Ex Parte Panagopoulos, 3 F. Supp. 222 (S.D. Cal. 1933)

U.S. District Court for the Southern District of California - 3 F. Supp. 222 (S.D. Cal. 1933)
March 25, 1933

3 F. Supp. 222 (1933)

Ex parte PANAGOPOULOS.

No. 11336.

District Court, S. D. California, C. D.

March 25, 1933.

*223 Leo Gallagher, of Los Angeles, Cal., for petitioner.

John R. Layng, U. S. Atty., and Harry Graham Balter and Frank M. Chichester, Asst. U. S. Attys., all of Los Angeles, Cal., A. E. Burnett, Dist. Director of Immigration, and Trent Doser, Immigrant Inspector.

COSGRAVE, District Judge.

Warrant of deportation of the petitioner to Greece was issued by the Department of Labor, and petitioner was notified through his counsel on October 31, 1932, at which time he was given the privilege of voluntary departure. He elected to depart voluntary at his own expense. Unable to raise sufficient money for the purpose, he applied for an extension of time to December 31, which was accorded him. On December 15 he was arrested by the state authorities on a charge of criminal syndicalism and put in jail. Nothing further appears until January 18. He then demanded the privilege of voluntary departure, but at the expense of the government. The time within which he might have departed voluntarily having expired, he was taken into custody by the immigration authorities and so held when the writ was issued.

Claim is made that, because punishment awaits him on his arrival in Greece, his deportation thither is cruel and unusual punishment prohibited by the United States Constitution.

That deportation is not punishment has been decided by the United States Supreme Court repeatedly. It is merely the exercise of the right existing in all sovereignties to say whom of aliens they will allow within their borders.

Voluntary deportation where deportation is ordered is in no sense a right possessed by the alien. It cannot even be said to be a practice of the Department of Immigration. In a sense it is recognized by the Act of March 4th, 1929 (8 USC § 180, subdivision b, 8 USCA § 180 (b), which provides, among other things, for punishment of deported aliens who attempt unlawful re-entry. The act provides that for the purposes of that act an alien who has been ordered deported and has left the United States shall be considered to have been deported in pursuance of law. Such a provision in no sense compels the Secretary of Labor to accord the right of voluntary departure, or even implies such a right where a warrant has been issued. If a practice allowing voluntary deportation has grown up in the immigration service, it is of necessity something resting only in the discretion of the Secretary of Labor.

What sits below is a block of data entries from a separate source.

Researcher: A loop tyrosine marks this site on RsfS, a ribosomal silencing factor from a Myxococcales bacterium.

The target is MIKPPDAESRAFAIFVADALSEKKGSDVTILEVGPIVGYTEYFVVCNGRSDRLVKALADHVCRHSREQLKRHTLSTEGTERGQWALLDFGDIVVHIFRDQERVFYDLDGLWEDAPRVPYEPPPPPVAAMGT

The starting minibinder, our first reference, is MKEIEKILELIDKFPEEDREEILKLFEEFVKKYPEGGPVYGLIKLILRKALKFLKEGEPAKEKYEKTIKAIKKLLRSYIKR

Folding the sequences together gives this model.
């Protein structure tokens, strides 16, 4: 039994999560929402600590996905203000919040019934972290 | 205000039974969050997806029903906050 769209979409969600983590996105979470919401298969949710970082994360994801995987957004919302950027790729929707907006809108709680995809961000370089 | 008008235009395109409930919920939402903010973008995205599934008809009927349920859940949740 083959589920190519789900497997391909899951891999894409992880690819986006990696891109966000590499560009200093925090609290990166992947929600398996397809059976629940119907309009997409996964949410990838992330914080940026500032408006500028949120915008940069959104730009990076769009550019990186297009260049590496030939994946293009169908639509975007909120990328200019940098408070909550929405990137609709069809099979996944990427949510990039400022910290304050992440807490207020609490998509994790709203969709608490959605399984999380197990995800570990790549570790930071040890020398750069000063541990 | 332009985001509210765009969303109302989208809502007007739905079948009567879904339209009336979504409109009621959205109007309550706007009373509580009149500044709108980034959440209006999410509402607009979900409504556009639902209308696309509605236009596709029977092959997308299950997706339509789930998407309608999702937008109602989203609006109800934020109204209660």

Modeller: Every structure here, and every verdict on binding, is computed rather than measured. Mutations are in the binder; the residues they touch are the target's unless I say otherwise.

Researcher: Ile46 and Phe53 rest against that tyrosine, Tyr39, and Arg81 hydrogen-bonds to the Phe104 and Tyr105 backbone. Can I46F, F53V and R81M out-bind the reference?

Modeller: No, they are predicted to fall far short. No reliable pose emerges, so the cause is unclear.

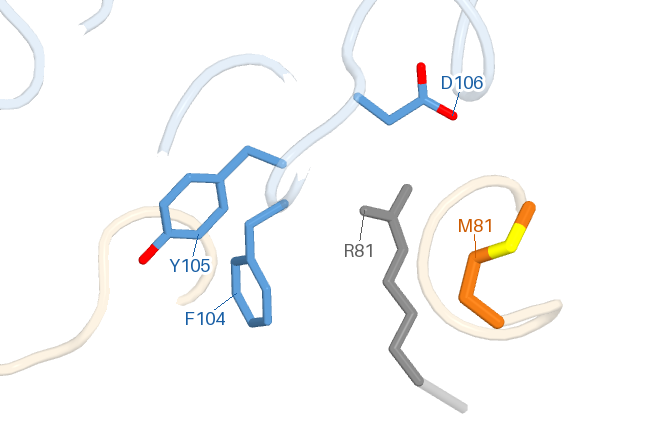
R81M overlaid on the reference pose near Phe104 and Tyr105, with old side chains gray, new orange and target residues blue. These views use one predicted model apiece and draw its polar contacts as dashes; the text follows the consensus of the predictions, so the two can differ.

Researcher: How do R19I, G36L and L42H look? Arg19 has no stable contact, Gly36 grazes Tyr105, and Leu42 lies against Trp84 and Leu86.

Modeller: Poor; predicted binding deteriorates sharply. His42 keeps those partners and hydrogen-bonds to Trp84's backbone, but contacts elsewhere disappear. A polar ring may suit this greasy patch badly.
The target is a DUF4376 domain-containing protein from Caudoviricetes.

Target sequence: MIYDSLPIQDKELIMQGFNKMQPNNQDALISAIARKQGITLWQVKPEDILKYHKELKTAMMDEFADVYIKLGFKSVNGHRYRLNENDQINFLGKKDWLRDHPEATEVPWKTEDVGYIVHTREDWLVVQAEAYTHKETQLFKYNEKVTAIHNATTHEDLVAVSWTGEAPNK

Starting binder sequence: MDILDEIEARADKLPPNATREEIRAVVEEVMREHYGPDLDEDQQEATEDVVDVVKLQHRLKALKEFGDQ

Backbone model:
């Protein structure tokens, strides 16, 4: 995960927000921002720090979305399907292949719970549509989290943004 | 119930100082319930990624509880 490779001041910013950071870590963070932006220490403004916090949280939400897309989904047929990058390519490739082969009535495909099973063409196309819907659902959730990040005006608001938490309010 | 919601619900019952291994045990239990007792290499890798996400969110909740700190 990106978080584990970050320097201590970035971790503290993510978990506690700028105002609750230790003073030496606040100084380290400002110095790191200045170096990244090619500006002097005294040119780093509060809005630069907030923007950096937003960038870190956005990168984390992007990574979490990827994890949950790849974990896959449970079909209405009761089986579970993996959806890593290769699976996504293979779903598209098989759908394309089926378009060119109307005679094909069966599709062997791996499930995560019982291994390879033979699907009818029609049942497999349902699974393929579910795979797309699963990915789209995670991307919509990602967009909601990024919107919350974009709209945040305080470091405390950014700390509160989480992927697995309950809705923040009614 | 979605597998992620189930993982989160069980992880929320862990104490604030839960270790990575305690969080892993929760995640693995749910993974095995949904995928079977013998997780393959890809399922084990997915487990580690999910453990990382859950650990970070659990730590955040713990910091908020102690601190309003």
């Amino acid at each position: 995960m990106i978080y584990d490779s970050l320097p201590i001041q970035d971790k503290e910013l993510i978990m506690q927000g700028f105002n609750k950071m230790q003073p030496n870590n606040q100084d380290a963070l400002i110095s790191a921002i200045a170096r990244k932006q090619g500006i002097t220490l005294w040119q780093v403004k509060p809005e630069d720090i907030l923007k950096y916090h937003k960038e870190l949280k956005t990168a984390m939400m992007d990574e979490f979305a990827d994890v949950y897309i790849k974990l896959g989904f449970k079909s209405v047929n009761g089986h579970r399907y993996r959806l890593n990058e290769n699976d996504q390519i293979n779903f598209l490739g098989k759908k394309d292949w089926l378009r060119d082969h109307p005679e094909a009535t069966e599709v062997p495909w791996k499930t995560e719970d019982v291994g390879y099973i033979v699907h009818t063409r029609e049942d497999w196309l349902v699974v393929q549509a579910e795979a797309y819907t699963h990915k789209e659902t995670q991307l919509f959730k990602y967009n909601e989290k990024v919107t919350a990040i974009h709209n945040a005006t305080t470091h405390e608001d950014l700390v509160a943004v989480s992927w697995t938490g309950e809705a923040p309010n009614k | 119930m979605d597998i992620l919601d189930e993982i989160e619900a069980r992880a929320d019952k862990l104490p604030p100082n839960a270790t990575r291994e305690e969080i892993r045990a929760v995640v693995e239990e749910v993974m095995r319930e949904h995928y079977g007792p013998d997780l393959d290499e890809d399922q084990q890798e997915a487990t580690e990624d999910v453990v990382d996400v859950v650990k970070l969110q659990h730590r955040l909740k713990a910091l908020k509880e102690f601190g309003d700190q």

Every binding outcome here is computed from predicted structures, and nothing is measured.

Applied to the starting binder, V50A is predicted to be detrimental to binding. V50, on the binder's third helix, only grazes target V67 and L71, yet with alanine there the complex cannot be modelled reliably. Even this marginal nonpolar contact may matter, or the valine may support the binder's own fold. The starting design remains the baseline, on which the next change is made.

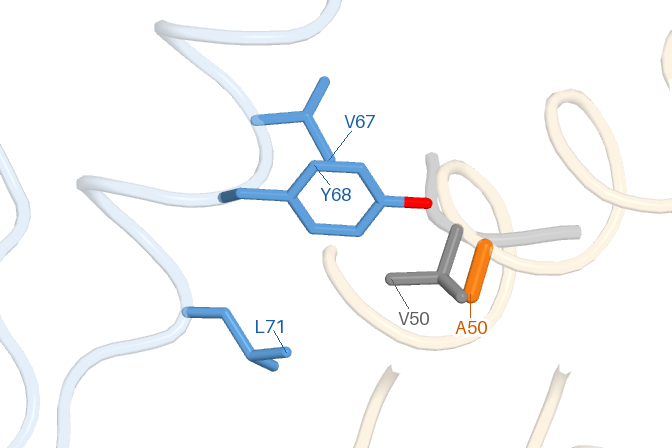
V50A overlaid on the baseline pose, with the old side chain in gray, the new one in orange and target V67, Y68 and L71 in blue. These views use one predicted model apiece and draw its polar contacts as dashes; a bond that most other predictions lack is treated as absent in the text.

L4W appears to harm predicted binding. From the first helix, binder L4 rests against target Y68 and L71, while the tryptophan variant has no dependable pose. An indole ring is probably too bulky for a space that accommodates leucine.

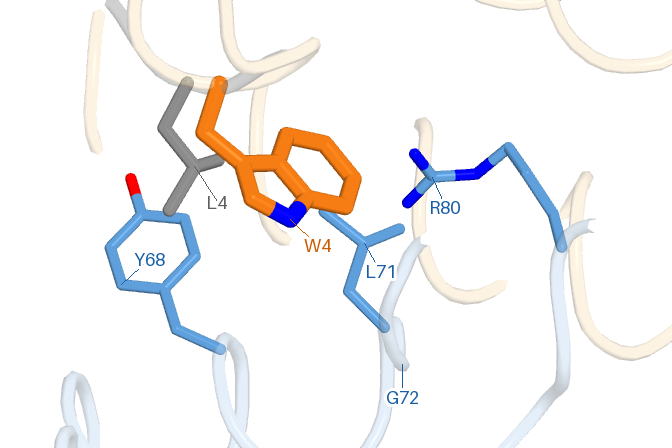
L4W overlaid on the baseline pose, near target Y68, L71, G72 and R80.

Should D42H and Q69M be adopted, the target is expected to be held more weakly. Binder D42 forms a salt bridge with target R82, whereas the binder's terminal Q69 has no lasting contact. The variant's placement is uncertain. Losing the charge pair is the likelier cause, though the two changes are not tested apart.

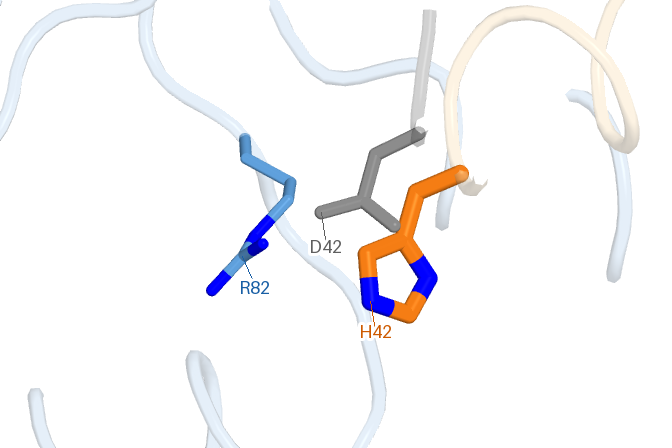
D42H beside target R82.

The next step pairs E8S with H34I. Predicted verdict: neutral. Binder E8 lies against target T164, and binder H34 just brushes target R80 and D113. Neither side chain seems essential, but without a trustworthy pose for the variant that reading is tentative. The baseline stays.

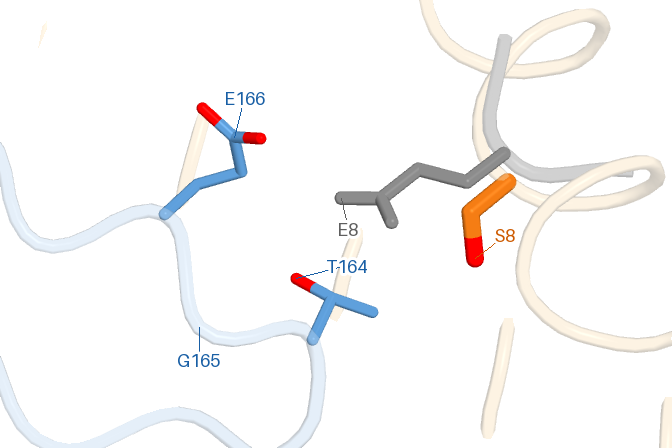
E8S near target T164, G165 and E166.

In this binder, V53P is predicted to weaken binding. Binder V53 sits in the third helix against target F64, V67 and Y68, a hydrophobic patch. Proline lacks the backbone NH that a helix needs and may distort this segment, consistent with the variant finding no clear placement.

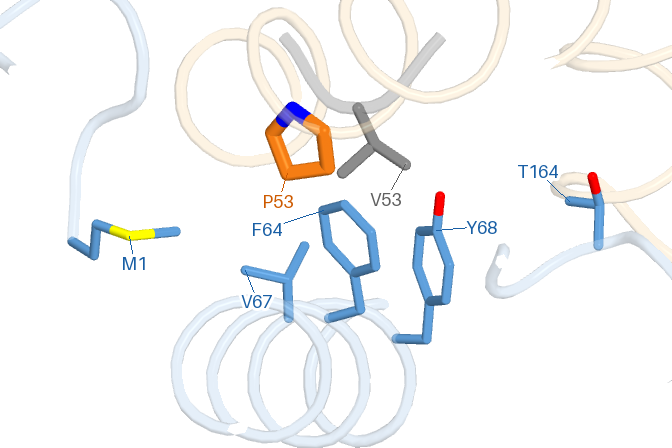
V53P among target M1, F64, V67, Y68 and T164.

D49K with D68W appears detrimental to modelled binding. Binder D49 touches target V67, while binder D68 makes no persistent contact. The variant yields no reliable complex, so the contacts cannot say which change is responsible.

This privilege was possessed by the petitioner unrestricted for six weeks, but he did not avail himself of the opportunity. Instead he became involved with the police, allowing the time to expire within which he might have departed voluntarily.

Petitioner does not question the right of the immigration authorities to deport him. He claims the right of choice of destination because what he thinks will be cruel and unusual punishment awaits him there.

While this is a consideration that might very well appeal to the Secretary of Labor, it rests in his discretion alone, for there exists no power in the courts to control the discretion of an executive officer, except on a clear showing of its abuse.

Writ is discharged, and the petitioner remanded to the custody of the immigration authorities.